[WORK TASK]:
Reproduce only the lines below from the line containing "The first candidate" to the line containing "Arginine 2 to methionine in", exactly as written, with both end lines kept. Omit the pictures.
Top of THE RECORDS
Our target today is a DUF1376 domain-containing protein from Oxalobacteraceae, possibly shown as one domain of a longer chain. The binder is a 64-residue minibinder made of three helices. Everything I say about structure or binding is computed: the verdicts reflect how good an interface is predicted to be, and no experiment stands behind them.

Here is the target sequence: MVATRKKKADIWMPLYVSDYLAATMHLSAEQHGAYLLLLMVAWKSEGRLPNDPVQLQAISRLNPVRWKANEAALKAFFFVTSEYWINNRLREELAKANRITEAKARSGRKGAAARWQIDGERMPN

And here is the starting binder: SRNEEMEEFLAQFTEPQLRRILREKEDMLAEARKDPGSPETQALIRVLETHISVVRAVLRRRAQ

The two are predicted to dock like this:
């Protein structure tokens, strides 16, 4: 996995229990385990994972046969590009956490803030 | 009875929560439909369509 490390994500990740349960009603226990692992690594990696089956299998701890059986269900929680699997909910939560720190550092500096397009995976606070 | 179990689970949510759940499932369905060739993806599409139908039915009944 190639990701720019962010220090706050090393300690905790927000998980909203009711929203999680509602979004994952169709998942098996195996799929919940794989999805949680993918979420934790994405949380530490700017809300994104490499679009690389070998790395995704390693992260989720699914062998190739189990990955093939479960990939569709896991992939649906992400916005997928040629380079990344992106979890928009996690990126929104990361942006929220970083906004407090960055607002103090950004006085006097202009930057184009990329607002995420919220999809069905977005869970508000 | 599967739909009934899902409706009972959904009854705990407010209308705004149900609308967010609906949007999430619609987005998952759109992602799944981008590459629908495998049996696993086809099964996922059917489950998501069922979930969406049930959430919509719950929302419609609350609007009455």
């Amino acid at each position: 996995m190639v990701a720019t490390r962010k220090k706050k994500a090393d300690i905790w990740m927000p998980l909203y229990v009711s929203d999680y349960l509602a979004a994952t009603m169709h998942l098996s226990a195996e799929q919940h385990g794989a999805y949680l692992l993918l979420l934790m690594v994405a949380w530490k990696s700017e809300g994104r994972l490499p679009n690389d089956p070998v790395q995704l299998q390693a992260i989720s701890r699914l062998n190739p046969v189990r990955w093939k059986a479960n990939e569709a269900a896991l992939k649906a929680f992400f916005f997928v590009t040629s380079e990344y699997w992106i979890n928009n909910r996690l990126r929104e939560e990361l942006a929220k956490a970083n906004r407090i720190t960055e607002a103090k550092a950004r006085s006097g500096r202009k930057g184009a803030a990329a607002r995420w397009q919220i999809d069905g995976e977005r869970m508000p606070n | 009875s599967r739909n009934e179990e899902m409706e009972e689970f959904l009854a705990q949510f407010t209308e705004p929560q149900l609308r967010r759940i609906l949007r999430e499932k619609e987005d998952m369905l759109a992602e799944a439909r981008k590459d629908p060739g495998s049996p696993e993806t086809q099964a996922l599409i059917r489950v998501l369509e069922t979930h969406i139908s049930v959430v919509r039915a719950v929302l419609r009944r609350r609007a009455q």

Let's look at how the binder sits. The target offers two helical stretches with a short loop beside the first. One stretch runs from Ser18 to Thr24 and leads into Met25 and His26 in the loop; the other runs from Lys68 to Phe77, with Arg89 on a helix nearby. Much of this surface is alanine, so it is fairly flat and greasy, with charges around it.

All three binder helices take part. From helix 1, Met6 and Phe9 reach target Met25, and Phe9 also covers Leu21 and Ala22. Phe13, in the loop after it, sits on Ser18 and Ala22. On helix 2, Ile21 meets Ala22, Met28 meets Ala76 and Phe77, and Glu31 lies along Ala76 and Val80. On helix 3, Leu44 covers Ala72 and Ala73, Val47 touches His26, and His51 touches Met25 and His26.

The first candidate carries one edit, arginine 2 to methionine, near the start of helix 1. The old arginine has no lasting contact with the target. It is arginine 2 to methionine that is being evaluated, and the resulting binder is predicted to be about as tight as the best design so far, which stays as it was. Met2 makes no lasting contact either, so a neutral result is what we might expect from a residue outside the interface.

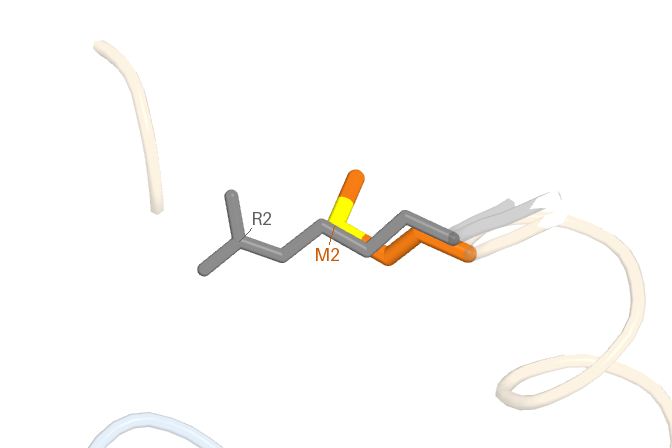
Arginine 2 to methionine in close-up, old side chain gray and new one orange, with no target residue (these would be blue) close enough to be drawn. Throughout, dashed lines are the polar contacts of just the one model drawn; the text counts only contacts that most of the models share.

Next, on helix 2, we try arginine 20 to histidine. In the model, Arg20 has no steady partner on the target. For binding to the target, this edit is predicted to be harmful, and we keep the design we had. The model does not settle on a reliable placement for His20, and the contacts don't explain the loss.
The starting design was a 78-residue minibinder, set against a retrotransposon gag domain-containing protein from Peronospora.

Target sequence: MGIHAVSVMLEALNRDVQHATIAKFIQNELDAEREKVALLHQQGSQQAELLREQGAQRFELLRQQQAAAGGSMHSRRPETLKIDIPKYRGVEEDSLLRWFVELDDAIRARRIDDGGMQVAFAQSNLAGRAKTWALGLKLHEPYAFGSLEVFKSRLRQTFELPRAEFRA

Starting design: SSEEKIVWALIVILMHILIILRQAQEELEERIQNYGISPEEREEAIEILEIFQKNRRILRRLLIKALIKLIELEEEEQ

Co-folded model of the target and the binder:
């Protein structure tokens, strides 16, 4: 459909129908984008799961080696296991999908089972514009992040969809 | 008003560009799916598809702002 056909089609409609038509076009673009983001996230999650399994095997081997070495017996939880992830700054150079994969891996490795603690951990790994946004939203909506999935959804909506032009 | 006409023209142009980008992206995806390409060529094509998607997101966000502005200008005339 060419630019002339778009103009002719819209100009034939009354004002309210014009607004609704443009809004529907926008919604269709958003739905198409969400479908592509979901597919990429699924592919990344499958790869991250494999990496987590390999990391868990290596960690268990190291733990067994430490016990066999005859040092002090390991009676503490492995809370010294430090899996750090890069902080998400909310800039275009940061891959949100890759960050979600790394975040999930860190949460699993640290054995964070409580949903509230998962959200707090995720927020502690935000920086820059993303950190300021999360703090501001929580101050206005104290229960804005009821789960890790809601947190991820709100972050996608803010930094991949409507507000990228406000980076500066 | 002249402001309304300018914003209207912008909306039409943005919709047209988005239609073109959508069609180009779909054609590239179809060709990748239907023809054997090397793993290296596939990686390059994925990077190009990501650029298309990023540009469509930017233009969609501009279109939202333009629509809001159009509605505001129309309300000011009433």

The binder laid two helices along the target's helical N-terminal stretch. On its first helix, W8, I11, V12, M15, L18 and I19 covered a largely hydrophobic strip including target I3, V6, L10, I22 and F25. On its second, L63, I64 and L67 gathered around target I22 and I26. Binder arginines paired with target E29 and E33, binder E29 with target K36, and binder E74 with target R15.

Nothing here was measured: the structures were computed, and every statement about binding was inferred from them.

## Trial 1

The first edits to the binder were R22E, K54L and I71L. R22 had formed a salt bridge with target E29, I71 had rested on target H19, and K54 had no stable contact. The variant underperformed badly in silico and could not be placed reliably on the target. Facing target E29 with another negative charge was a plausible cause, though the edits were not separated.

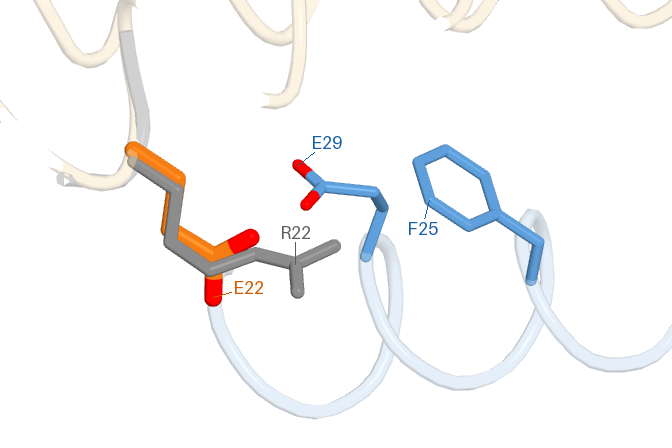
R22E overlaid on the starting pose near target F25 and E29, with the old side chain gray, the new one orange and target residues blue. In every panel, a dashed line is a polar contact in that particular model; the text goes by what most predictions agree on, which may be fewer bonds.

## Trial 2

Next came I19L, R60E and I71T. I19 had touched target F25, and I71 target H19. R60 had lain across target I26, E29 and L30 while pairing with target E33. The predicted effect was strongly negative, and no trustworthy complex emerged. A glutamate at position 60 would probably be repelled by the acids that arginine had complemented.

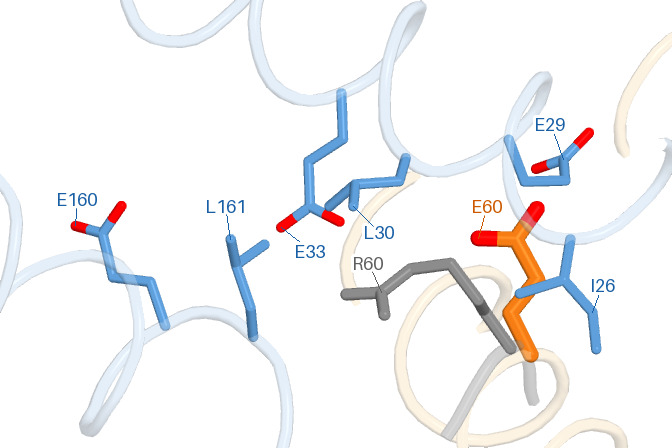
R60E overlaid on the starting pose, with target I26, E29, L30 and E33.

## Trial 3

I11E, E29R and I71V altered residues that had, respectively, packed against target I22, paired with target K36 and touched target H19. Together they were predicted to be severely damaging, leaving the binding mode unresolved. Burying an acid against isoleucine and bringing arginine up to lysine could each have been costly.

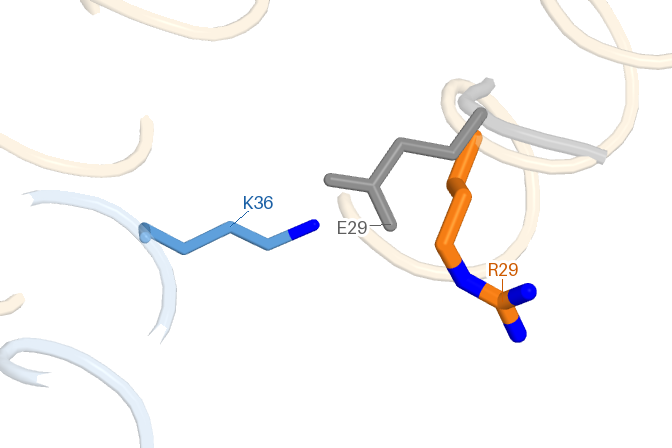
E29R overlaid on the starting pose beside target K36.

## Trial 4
Bottom of THE RECORDS
[EXERCISE OUTPUT]:
The first candidate carries one edit, arginine 2 to methionine, near the start of helix 1. The old arginine has no lasting contact with the target. It is arginine 2 to methionine that is being evaluated, and the resulting binder is predicted to be about as tight as the best design so far, which stays as it was. Met2 makes no lasting contact either, so a neutral result is what we might expect from a residue outside the interface.

Arginine 2 to methionine in close-up, old side chain gray and new one orange, with no target residue (these would be blue) close enough to be drawn. Throughout, dashed lines are the polar contacts of just the one model drawn; the text counts only contacts that most of the models share.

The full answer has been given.